龙清河没想到箫长林竟然在这里算计自己,他很恼火,同样也意识到江亦清已经被算计了,这让龙清河心中升起一种不安的预感,他拉开和箫长林之间的距离,主动后退两步,怕的就是箫长林忽然倒下来碰瓷自己,这若是被有心人拿来做文章,他很难撇清关系。
迅速给江亦清打了电话。
“什么事?”江亦清显得有些不耐烦。
龙清河说:“箫长林动不了。”
“什么意思?”江亦清声音有些急促。
龙清河说:“箫长林做了准备,码头附近都是他的人,并且还有些是江风的竞争对手,我今天若是对箫长林动手,会连累江风,你确定要我动手吗?”
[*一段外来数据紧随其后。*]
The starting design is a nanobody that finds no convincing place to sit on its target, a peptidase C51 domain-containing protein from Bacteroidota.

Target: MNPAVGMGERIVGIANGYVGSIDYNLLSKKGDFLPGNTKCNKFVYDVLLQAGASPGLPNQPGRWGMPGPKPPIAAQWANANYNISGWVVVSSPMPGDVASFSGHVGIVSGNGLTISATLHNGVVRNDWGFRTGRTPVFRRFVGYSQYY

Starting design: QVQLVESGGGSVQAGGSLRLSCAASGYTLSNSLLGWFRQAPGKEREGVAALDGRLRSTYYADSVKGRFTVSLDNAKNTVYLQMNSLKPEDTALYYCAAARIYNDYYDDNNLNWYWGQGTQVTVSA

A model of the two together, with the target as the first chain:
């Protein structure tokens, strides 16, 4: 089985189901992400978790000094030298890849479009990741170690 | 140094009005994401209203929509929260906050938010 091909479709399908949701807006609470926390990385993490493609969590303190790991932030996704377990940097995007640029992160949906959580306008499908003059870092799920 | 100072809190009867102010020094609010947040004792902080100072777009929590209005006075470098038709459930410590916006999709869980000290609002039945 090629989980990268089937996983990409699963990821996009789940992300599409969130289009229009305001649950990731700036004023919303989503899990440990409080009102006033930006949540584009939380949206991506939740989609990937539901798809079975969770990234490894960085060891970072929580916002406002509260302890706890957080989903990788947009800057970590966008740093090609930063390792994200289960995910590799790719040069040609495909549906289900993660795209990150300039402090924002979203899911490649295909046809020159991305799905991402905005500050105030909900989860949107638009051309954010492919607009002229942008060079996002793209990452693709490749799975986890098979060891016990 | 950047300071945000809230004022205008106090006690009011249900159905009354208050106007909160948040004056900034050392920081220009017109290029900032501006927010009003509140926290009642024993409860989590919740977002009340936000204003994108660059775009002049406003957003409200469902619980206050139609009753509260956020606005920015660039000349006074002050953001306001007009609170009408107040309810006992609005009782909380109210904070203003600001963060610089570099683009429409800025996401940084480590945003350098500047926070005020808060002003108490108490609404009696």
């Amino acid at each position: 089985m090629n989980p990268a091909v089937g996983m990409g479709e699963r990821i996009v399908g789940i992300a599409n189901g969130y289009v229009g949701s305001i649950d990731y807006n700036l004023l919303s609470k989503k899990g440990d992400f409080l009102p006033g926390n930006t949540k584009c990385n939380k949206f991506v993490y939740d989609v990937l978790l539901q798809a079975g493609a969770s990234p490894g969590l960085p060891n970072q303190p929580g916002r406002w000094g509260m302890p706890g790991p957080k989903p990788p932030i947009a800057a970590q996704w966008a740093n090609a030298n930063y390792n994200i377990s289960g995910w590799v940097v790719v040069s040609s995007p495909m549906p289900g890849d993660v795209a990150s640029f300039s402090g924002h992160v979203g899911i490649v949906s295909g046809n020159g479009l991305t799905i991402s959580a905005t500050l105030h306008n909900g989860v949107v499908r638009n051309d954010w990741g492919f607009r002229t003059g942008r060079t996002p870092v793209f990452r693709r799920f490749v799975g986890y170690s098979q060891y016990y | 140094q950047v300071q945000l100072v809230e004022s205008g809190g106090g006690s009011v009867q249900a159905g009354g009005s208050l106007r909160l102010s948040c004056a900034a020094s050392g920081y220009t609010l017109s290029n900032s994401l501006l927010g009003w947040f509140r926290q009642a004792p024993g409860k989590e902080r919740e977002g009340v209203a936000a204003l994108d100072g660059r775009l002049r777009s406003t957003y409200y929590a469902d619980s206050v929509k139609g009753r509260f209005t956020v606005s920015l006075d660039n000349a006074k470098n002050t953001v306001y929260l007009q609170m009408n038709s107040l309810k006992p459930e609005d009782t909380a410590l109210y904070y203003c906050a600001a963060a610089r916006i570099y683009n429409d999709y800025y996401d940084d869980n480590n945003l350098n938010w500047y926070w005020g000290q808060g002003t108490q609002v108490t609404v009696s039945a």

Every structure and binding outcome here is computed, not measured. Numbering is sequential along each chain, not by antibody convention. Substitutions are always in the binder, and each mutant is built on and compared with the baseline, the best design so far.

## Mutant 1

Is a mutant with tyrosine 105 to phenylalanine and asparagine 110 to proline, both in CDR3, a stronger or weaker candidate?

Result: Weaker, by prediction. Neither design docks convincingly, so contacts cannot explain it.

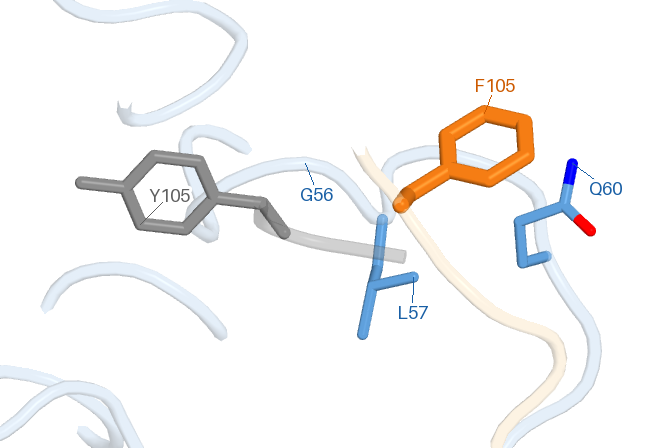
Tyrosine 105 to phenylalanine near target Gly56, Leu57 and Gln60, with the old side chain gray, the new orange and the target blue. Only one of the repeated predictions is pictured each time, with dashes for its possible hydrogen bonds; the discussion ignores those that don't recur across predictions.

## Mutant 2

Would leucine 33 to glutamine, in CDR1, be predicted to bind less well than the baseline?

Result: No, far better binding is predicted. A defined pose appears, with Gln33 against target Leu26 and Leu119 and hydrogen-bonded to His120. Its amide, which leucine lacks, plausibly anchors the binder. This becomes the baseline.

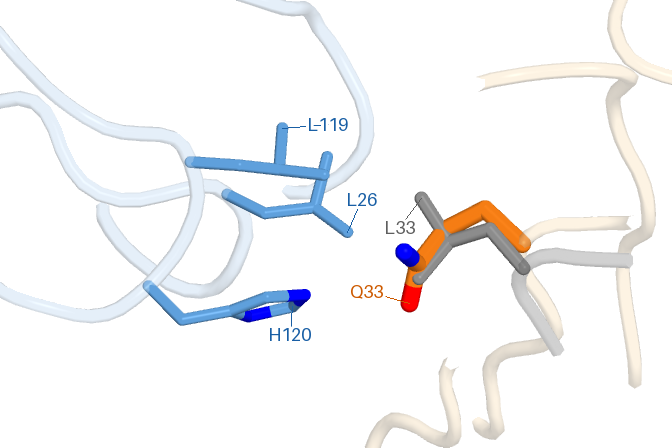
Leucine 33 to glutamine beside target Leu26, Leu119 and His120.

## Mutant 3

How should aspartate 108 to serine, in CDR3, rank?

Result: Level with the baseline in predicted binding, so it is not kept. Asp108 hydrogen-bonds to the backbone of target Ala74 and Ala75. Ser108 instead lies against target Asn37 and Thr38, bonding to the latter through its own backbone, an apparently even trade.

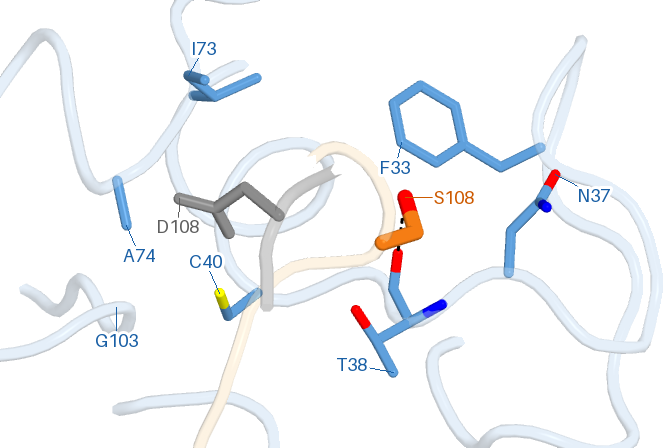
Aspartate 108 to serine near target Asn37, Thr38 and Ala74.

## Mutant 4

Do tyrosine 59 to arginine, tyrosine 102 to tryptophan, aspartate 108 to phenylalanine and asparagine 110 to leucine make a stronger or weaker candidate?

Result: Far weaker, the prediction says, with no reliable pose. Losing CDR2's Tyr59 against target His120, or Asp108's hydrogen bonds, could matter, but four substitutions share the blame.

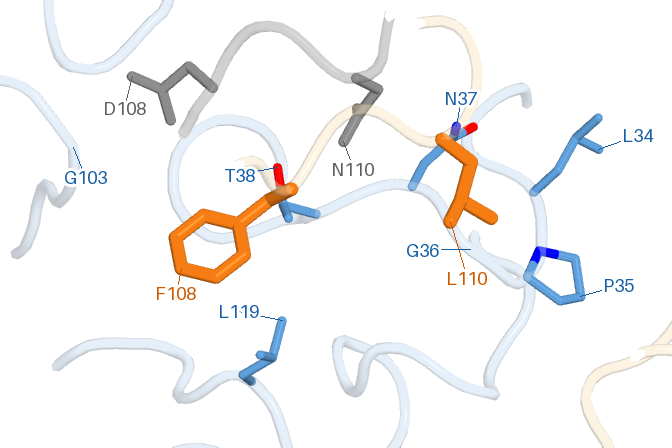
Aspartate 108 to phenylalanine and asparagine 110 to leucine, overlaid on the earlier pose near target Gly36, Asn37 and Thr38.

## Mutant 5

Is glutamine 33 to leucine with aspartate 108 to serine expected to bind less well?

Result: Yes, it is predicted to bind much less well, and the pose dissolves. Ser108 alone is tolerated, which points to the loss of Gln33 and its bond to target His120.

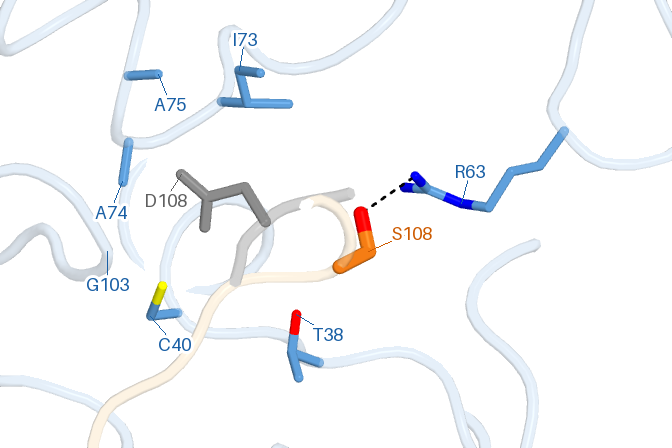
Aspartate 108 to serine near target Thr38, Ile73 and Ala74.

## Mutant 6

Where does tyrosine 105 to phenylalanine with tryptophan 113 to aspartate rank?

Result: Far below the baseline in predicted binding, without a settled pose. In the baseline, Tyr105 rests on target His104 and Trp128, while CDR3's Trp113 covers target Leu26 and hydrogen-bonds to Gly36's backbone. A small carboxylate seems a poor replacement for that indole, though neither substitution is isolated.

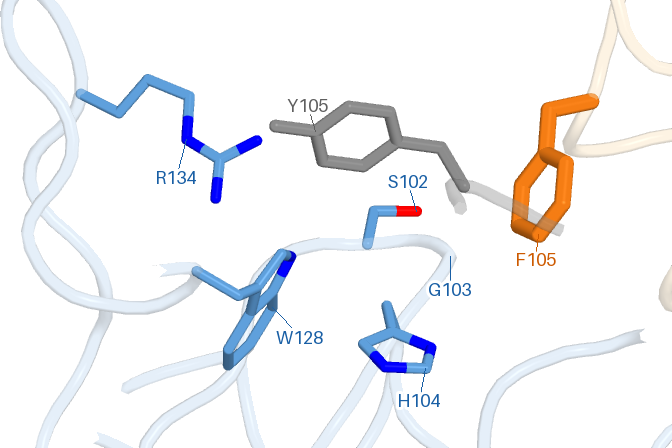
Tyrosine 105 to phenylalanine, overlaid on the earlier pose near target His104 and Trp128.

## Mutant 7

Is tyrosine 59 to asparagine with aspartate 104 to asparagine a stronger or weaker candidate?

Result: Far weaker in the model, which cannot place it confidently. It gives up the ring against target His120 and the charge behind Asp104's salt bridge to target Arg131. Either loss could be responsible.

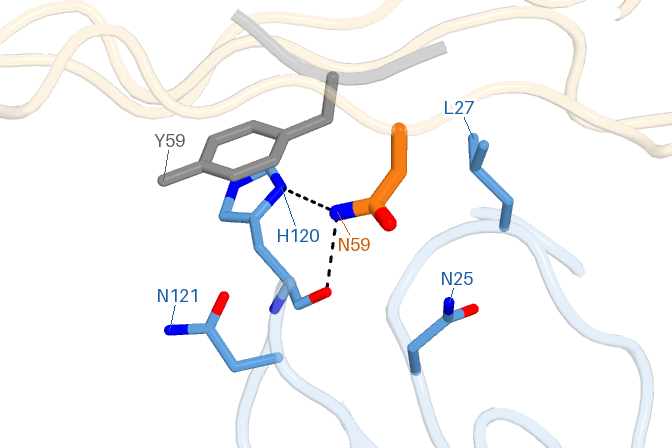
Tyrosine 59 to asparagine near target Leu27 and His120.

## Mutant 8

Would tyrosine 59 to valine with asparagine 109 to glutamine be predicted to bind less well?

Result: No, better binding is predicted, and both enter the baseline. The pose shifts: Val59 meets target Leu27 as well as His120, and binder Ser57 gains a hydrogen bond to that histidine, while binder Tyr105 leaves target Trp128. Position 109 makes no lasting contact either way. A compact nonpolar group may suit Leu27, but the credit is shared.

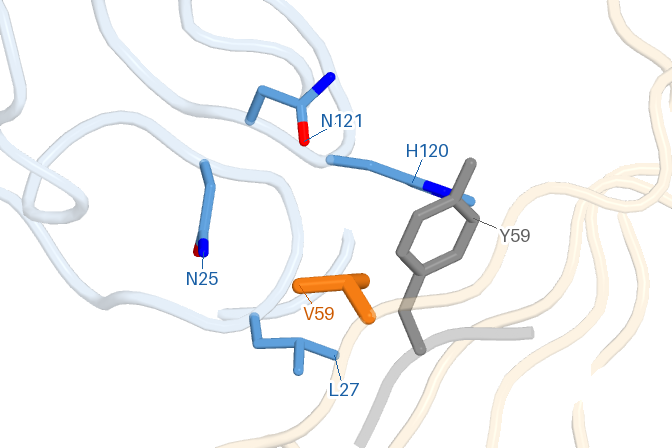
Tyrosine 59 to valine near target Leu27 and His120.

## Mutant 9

他的话让江亦清陷入了沉默,江亦清是没想到箫长林竟然准备得这么迅速,十分认真地询问:“你确定,他不是只带了萧家的人?”
“不止,码头附近还有京都内别的势力,都在监视我的举动,我确定他们不是箫长林的人。”龙清河回答,同时也压低了声音:“你若是非要除掉箫长林,我也能做到,但我若是这么做了,之后上头的人追究下来,责任恐怕要你和江风担着。”
这话令江亦清沉默了,他倒是没想到箫长林竟然在这里等着自己,沉默了良久,陷入了沉思。江亦清很明白,今日的事情已经做到这份上了,已经完全没有退路了,他倒是可以轻而易举的除掉所有挡住自己路的人,可是转念一想,这么做岂不是意味着江风也要受到牵连。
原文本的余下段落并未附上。